» WHAT THIS TASK INVOLVES
Among the lines below, restate word for word only those from the line with "We number each" through the line with "## Step 1: D102F/S107G", with both end lines kept.

[Dataset entries]
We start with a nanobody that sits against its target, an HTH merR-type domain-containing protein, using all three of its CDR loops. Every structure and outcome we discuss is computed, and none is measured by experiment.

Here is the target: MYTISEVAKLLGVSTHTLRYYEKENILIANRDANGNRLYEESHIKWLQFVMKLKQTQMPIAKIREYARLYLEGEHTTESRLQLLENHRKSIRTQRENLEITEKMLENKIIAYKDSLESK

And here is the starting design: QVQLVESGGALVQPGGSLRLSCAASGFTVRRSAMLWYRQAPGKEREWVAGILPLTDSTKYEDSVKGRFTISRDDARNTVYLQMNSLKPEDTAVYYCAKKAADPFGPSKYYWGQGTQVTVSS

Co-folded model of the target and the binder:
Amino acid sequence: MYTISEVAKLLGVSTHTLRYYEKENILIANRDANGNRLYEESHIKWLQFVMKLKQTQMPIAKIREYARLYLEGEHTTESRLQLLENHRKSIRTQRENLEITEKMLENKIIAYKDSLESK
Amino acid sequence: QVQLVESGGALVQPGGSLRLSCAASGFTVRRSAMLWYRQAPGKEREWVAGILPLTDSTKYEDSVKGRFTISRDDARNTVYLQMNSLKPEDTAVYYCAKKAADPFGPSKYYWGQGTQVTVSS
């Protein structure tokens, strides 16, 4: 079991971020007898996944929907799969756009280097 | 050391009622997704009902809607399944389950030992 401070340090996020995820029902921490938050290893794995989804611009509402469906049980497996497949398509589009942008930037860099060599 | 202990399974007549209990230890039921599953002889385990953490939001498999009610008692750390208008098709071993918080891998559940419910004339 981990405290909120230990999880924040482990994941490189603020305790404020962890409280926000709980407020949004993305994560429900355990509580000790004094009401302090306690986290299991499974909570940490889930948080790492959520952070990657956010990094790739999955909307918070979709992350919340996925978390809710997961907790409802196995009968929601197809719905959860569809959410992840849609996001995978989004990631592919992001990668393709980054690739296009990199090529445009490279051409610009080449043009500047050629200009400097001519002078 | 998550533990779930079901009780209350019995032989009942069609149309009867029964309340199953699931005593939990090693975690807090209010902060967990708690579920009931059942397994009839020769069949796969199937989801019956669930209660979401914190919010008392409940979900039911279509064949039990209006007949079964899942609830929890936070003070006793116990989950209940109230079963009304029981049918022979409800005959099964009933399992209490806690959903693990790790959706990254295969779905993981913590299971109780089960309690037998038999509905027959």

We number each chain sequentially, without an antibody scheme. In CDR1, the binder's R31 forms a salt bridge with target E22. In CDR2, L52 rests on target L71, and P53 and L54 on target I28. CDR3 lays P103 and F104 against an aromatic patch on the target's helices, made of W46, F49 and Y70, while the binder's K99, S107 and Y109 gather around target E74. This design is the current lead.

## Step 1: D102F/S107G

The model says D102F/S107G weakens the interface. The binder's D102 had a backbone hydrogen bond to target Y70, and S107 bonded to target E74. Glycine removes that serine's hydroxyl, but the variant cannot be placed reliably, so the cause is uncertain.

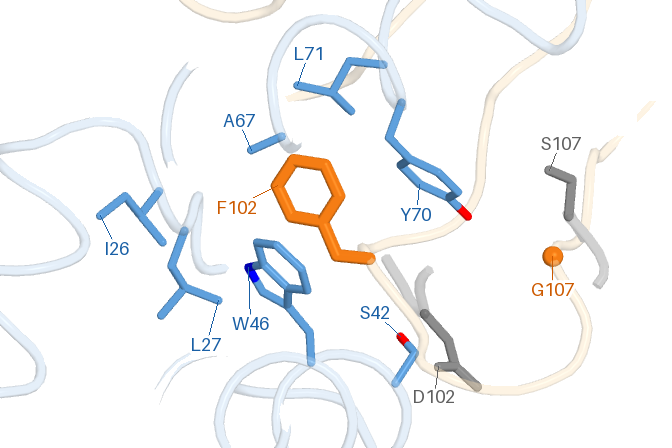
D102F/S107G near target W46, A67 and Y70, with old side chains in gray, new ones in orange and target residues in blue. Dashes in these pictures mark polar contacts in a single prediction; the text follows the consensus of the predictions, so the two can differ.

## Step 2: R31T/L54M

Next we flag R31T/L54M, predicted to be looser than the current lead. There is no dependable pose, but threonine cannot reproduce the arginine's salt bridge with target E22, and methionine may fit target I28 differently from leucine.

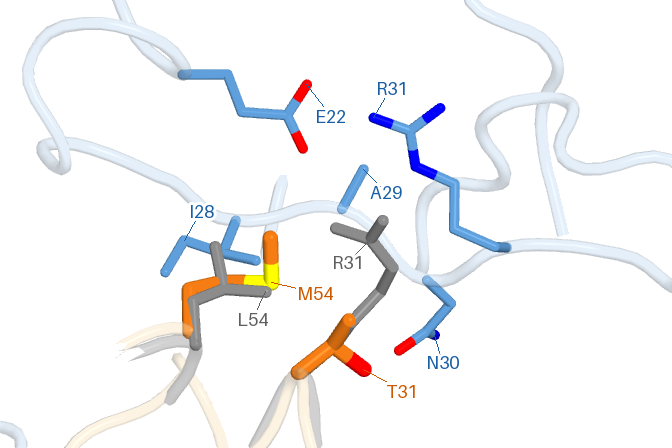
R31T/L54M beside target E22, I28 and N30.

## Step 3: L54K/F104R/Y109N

» ANSWER SECTION
We number each chain sequentially, without an antibody scheme. In CDR1, the binder's R31 forms a salt bridge with target E22. In CDR2, L52 rests on target L71, and P53 and L54 on target I28. CDR3 lays P103 and F104 against an aromatic patch on the target's helices, made of W46, F49 and Y70, while the binder's K99, S107 and Y109 gather around target E74. This design is the current lead.

## Step 1: D102F/S107G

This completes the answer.